Mr. Sheehan: By whom?

An Leas-Cheann Comhairle: The Minister must be allowed to conclude.

Dr. Woods: I urge fishermen to use the IMES facility. I set up this system earlier this year and a number of fishermen have used it. It is a very effective system because it means we can get either aeroplanes or helicopters to the scene very quickly. They can then be followed up by the Naval Service because the Naval Service cannot get there as quickly as the air services.

[1351] Mr. Sheehan: The Naval Service indicated it has no powers to do so.

An Leas-Cheann Comhairle: I must ask Deputy Sheehan to allow the Minister to conclude. I ask the Minister to draw his remarks to a conclusion as his five minutes are up.

Dr. Woods: I am just trying to state the facts. I ask fishermen to use the rapid response system which I introduced. It has been used by vessels since I introduced it and it is preferable that they would do so. These resources include our own IMES helicopters and Air Corps Casa aircraft, the Air Corps helicopters and naval vessels. All of these will be available and several of them can take pictures of the scene, which can be very valuable in subsequent disputes.
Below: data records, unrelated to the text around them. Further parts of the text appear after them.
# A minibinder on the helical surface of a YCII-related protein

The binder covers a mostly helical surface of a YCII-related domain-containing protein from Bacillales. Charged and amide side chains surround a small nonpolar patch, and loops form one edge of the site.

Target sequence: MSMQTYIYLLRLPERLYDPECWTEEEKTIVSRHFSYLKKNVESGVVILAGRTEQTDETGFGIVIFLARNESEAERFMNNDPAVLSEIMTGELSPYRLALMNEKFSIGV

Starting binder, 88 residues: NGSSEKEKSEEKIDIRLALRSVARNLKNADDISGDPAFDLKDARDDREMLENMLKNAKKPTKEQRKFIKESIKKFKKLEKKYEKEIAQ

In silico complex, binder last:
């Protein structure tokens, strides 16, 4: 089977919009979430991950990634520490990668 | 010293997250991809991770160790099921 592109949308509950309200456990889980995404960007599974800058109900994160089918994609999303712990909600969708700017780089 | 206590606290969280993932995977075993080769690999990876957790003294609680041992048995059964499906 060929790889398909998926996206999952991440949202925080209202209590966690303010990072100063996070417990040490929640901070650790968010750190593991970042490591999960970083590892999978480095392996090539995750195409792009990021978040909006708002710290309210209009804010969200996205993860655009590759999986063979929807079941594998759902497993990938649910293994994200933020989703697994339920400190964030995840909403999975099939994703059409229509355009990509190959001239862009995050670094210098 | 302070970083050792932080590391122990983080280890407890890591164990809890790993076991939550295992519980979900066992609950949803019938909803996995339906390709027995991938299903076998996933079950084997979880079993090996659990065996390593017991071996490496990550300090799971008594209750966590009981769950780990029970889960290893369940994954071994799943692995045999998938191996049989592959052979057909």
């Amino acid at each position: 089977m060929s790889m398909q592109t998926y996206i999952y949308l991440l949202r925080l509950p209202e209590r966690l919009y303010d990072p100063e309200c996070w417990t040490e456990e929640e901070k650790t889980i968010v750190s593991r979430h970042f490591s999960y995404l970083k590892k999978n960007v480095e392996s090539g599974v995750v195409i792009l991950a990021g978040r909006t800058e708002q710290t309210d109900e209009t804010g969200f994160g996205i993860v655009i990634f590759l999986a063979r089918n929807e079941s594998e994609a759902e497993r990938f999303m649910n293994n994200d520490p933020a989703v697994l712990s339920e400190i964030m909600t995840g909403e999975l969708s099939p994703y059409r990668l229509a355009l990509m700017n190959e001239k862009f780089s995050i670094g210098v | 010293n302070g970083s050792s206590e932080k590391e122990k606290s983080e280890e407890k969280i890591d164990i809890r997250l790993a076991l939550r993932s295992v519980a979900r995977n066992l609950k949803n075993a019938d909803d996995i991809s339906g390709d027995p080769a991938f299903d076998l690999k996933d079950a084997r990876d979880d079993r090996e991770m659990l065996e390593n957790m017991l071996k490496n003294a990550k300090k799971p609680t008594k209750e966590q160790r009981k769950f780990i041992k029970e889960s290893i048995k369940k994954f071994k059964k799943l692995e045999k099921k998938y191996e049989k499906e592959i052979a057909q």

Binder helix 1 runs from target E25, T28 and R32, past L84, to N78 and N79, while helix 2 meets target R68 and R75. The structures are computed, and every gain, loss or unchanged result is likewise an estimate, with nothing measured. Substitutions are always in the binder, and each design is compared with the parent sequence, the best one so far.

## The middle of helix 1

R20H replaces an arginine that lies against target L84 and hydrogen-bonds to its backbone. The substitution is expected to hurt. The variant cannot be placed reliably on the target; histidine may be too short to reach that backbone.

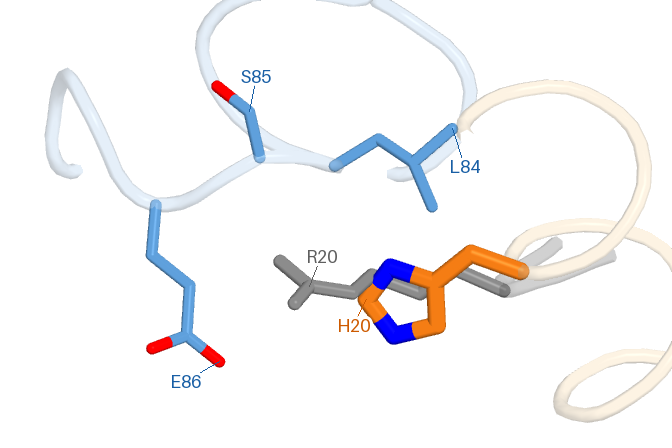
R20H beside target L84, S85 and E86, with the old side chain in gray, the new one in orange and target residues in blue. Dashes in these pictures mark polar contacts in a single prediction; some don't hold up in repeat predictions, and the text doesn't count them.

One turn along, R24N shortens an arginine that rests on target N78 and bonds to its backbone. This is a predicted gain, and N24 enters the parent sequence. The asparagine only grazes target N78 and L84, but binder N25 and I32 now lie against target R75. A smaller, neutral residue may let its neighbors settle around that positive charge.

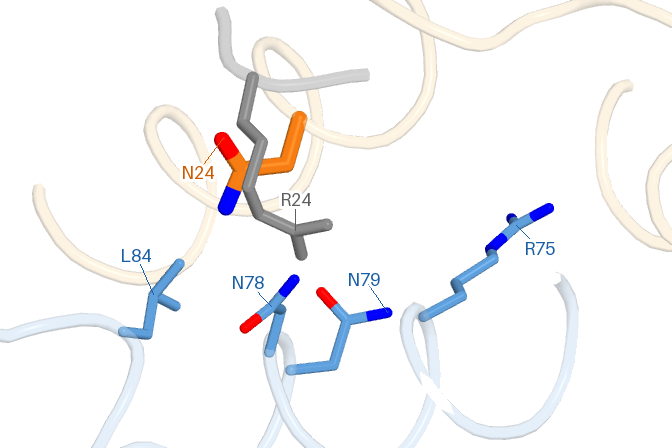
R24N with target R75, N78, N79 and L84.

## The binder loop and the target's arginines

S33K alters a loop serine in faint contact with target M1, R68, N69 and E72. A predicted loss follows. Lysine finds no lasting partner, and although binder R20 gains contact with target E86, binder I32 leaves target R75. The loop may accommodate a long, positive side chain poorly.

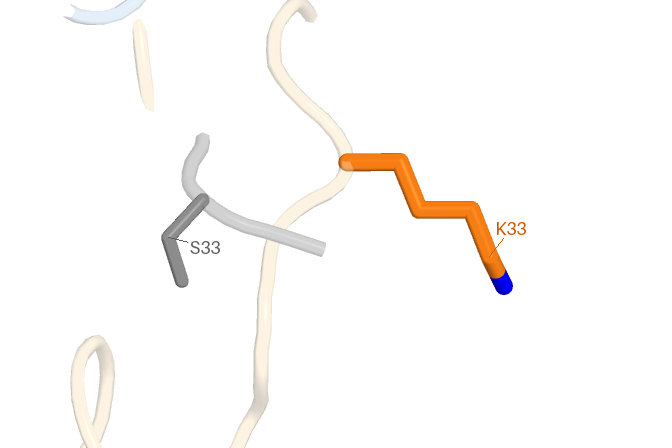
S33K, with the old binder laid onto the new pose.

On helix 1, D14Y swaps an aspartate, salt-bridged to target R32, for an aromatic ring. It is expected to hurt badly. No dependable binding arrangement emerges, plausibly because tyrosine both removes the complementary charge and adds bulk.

Prevention is better than cure. My primary objective is to see peaceful coexistence between all fishermen and a safe future for Irish fishermen in particular. I hope Friday's meeting will show tangible progress on this objective. Meanwhile, the other issue is being pursued and the various reports will be in place shortly.

Mr. Sheehan: Will the Minister guarantee——

An Leas-Cheann Comhairle: Deputy Gilmore has given me notice——

Mr. Sheehan: ——that £5,000 will be paid in compensation?

An Leas-Cheann Comhairle: I remind Deputy Sheehan the Chair is speaking.